Rosenberg enseigne maintenant la médecine narrative au LKSOM, aidant les étudiants et les collègues à traiter leurs propres expériences grâce à la narration. Concept relativement récent, la médecine narrative applique les principes de l’écriture réflexive et de l’analyse littéraire pour humaniser la nature souvent impersonnelle des soins de santé modernes. L’objectif est de fournir de meilleurs soins aux patients avec l’avantage supplémentaire d’améliorer la satisfaction au travail des médecins et de réduire l’épuisement professionnel.

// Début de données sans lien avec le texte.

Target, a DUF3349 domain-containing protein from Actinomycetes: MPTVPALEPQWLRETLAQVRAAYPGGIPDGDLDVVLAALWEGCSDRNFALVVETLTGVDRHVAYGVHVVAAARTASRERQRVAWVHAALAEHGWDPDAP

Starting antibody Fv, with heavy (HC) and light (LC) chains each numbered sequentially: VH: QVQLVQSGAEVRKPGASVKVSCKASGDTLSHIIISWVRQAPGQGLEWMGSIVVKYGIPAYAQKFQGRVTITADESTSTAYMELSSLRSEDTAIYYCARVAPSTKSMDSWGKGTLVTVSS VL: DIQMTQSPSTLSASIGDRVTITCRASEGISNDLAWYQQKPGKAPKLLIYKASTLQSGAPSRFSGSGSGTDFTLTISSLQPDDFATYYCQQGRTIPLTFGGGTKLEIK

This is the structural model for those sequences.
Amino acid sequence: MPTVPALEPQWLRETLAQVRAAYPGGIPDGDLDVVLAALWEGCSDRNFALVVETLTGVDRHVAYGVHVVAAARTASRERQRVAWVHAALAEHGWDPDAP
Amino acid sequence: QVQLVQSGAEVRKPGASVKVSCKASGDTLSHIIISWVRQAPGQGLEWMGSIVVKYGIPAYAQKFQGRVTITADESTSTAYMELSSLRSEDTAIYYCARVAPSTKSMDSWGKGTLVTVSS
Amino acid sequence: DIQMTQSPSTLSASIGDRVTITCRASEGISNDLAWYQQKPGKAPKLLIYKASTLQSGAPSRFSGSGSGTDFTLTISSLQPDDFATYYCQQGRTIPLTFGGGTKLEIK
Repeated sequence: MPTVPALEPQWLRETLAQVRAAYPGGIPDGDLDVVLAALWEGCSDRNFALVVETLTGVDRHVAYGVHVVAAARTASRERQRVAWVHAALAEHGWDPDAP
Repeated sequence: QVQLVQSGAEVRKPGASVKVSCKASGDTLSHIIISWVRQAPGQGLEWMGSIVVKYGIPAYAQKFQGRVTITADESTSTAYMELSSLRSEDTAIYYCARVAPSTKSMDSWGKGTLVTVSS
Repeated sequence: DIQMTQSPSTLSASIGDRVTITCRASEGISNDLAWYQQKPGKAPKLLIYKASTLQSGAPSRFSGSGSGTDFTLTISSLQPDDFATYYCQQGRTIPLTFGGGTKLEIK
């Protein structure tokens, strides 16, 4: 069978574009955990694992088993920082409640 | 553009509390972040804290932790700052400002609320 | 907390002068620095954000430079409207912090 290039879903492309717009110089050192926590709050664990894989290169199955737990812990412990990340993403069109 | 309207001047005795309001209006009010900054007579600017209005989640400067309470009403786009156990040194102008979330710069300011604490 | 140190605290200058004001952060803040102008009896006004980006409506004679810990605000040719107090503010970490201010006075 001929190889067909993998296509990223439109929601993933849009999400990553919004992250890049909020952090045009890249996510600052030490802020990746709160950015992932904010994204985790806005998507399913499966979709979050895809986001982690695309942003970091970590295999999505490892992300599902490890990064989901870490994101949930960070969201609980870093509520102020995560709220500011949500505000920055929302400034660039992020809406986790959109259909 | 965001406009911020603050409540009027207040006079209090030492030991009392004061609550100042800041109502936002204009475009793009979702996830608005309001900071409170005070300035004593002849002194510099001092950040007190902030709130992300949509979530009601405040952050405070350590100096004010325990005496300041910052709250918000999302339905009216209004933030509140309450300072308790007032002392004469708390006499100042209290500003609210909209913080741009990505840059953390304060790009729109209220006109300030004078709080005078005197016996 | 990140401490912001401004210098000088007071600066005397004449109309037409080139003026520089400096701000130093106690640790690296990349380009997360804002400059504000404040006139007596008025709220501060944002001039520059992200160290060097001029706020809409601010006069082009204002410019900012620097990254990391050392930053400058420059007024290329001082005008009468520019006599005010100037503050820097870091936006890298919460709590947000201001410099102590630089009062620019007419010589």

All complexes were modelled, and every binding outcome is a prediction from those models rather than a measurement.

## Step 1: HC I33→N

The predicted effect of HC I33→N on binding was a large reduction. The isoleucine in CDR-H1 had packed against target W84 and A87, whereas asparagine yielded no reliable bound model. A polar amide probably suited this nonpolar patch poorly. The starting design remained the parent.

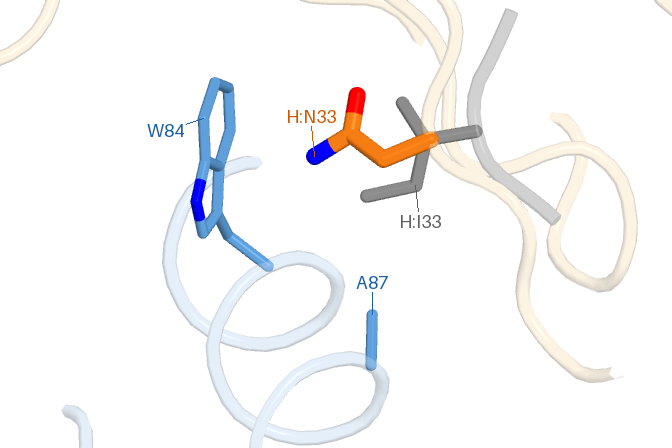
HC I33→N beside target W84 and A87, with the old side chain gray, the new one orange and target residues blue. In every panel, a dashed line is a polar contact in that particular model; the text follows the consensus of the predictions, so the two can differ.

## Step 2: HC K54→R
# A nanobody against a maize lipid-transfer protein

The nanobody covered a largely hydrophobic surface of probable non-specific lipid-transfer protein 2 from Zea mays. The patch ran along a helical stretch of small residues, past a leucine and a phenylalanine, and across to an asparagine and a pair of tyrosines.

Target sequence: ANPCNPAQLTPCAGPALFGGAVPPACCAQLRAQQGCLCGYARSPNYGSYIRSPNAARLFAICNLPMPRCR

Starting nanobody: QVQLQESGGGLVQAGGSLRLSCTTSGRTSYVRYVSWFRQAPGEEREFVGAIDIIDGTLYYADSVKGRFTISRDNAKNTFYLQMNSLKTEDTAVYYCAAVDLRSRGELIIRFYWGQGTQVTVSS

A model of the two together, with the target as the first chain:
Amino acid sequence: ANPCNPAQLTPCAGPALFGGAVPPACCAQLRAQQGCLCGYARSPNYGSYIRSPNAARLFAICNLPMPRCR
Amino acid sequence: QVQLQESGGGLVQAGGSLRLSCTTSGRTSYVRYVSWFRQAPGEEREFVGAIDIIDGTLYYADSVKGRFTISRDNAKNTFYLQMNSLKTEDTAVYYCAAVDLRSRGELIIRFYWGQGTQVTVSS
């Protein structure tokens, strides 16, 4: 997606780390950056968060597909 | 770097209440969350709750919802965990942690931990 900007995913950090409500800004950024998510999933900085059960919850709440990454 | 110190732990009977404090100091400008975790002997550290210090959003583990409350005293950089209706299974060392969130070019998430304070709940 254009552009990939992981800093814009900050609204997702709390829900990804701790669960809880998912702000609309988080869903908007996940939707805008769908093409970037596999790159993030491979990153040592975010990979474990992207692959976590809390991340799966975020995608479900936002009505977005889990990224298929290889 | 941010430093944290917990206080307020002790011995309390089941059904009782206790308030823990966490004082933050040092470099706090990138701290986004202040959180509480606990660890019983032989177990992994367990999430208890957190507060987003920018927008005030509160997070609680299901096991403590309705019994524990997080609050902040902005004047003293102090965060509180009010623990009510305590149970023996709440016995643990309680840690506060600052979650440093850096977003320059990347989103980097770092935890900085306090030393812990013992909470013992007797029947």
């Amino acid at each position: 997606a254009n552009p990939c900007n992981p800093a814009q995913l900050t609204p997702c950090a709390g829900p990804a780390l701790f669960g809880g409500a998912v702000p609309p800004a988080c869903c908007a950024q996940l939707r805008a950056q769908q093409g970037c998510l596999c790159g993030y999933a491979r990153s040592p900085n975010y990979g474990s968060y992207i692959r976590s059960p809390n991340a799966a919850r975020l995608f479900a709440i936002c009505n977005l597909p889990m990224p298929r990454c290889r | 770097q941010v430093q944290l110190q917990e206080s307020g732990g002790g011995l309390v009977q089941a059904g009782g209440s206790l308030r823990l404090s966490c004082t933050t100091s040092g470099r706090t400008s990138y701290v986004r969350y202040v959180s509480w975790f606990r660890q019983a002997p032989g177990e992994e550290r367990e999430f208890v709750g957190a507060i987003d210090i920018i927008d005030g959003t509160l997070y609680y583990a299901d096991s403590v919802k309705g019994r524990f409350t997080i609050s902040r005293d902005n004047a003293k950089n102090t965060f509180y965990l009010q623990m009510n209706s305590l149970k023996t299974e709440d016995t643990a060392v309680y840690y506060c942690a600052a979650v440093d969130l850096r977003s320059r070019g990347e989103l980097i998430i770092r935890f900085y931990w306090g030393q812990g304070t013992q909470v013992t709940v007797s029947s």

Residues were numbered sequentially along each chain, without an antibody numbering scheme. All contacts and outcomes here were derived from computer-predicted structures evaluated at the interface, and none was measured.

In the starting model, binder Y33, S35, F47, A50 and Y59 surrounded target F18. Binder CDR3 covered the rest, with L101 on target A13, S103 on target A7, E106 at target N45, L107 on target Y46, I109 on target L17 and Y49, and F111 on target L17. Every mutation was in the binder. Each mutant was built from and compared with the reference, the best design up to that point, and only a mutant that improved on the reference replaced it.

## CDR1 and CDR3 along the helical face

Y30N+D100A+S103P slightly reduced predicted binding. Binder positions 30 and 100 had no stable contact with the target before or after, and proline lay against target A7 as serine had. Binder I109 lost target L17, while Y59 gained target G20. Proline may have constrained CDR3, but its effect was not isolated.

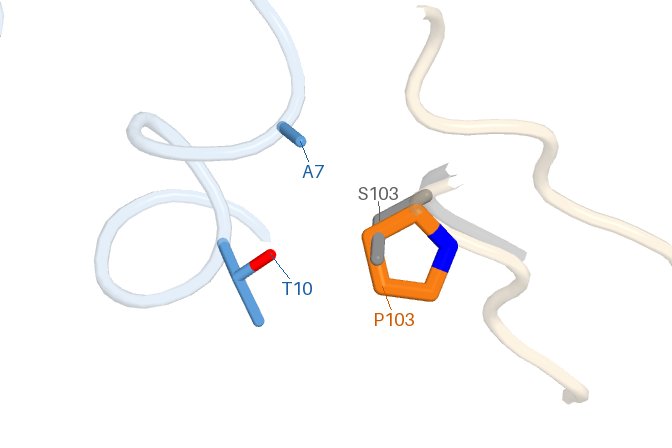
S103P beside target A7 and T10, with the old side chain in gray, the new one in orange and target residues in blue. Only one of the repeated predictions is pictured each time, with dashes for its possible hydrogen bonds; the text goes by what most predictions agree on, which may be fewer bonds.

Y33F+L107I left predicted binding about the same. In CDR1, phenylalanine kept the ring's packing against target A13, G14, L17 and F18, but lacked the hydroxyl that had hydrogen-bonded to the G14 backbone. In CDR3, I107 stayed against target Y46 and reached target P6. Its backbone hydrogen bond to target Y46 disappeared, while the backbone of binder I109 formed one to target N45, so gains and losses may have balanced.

Comme beaucoup dans ce domaine, Rosenberg participe à des formations continues par le biais de la Division de médecine narrative de l’Université Columbia, le premier programme du genre. Les ateliers intensifs du week-end attirent des cliniciens, des écrivains et des éducateurs du monde entier. La division offre également un certificat en ligne et un programme de maîtrise en sciences qui accueille des personnes de plusieurs horizons académiques et domaines de carrière. Les étudiants en médecine peuvent suivre des cours au choix ou même combiner le diplôme avec leur formation clinique.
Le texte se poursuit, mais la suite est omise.